Continuing our series of articles about the different foundational aspects of artificial intelligence(AI), today I would like to focus on game theory. Games have been one of the most visible areas of progress in the AI space in the last few years. Chess, Jeopardy, GO and, very recently, Poker are some of the games that have been mastered by AI systems using break through technologies. From that viewpoint, the success of AI seems to be really tied to the progress on game theory.

While games are, obviously, the most visible materialization of game theory, is far from being the only space on which those concepts are applied. From that perspective, there are many other areas that can be influenced by the combination of game theory and AI. The fact us that most scenarios that involve multiple “participants” collaborating or competing to accomplish a task can be gamified and improved using AI techniques. even though the previous statement is a generationazation, I hope it conveys the point that game theory and AI is a way to think and model software systems rather than a specific technique.

From a conceptual standpoint, there are several aspects of game theory that could help better understand AI systems. Let’s explore a few of those concepts.


AI systems that could be improved using game theory require more than one participant which narrows the field quite a bit. For instance, a sale forecast optimization AI systems such as Salesforce Einstein is not an ideal candidate for applying game theory principles. However, in a multi-participant environment, game theory can be incredibly efficient. In those settings, game theory can serve two fundamental roles:

— Participant Design: Game theory can be used to optimize the decision of a participant in order to obtain the maximum utility.

— Mechanism Design: Inverse game theory focus on designing a game for a group of intelligent participant. Auctions are a classic example of mechanism design.

There are many other goals of game theory but they can all be seen as variations of the ones listed above.

Types of Games

Game theory covers a large spectrum of games. Some of the most relevant and well-known include:

— Single-Move Games: This type of game is based on each player taking a single action without knowing the action of any other participant. Stock purchasing is a classic example of single move games.

— Repeated Games: This type of game faces players with the same choice multiple times but, each time, each player has knowledge about the previous decision of the other players. Many repeated games are variations of single move games with repetitions.
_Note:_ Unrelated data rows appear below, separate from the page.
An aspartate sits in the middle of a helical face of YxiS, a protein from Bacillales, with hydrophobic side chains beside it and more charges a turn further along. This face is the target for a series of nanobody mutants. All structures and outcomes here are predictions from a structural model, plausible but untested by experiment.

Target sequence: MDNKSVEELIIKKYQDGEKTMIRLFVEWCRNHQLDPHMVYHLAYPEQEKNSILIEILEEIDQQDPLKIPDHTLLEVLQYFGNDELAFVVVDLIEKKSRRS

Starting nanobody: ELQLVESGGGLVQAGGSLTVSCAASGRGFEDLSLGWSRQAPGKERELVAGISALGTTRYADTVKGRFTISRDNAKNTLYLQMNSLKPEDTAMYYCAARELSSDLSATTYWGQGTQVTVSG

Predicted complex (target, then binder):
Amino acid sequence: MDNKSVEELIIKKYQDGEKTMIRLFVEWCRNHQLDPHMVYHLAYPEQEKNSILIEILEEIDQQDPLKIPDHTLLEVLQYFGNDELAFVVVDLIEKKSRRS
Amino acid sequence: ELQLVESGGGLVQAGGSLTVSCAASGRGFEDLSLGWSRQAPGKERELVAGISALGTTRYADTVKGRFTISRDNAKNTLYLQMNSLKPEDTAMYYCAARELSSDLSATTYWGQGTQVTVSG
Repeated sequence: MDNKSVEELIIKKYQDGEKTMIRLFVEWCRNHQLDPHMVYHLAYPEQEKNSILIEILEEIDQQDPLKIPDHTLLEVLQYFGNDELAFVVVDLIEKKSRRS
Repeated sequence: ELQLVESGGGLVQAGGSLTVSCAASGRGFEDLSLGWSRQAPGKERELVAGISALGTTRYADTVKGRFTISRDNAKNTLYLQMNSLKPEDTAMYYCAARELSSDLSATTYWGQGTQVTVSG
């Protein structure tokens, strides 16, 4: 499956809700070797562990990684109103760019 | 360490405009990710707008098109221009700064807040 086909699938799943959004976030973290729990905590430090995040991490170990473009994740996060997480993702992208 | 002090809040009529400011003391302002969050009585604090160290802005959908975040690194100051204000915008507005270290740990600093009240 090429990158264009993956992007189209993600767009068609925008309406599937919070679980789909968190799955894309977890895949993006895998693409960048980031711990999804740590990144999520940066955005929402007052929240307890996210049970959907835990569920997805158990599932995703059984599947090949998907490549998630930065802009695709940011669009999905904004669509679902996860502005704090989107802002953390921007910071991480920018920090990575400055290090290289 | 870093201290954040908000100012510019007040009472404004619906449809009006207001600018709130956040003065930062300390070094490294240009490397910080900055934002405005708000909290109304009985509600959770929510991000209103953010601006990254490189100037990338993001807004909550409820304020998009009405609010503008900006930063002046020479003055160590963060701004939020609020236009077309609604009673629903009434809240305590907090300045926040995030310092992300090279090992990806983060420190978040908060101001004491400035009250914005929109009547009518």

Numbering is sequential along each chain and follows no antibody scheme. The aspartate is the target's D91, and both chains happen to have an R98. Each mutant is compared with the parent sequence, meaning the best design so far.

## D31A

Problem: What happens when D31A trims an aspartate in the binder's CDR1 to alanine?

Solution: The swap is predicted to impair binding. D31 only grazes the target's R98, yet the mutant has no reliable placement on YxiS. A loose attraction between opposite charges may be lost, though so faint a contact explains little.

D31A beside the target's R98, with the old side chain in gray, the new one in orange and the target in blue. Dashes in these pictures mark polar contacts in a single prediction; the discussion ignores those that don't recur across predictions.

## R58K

— Sequential Games: As you might have guessed, sequential games model the environment as a series of turn which can produce new and different states. Chess, GO are examples of sequential games.

Nash Equilibrium

Remember John Nash’s story famously depicted on “A Wonderful Mind” ? Well Nash’s contributions have been at the center of game theory for decades. Specifically, the Nash Equilibrium theory proves that every game can achieve a point on which no player can benefit from switching strategy assuming than the other players stay with their current strategy. That state is known as Equilibrium. Nash theory has become an essential element o game modeling.

Inversed Game Theory

In many cases, the problem is not to optimize the participant’s strategy on a game but to design a game around the behavior of rational participants. this is the role of inversed game theory. Auctions are considered one of the main examples of inverse game theory.

I will cover other aspects of game theory on future posts. I hope this content can give you an idea of the influence of game theory artifacts in the AI space.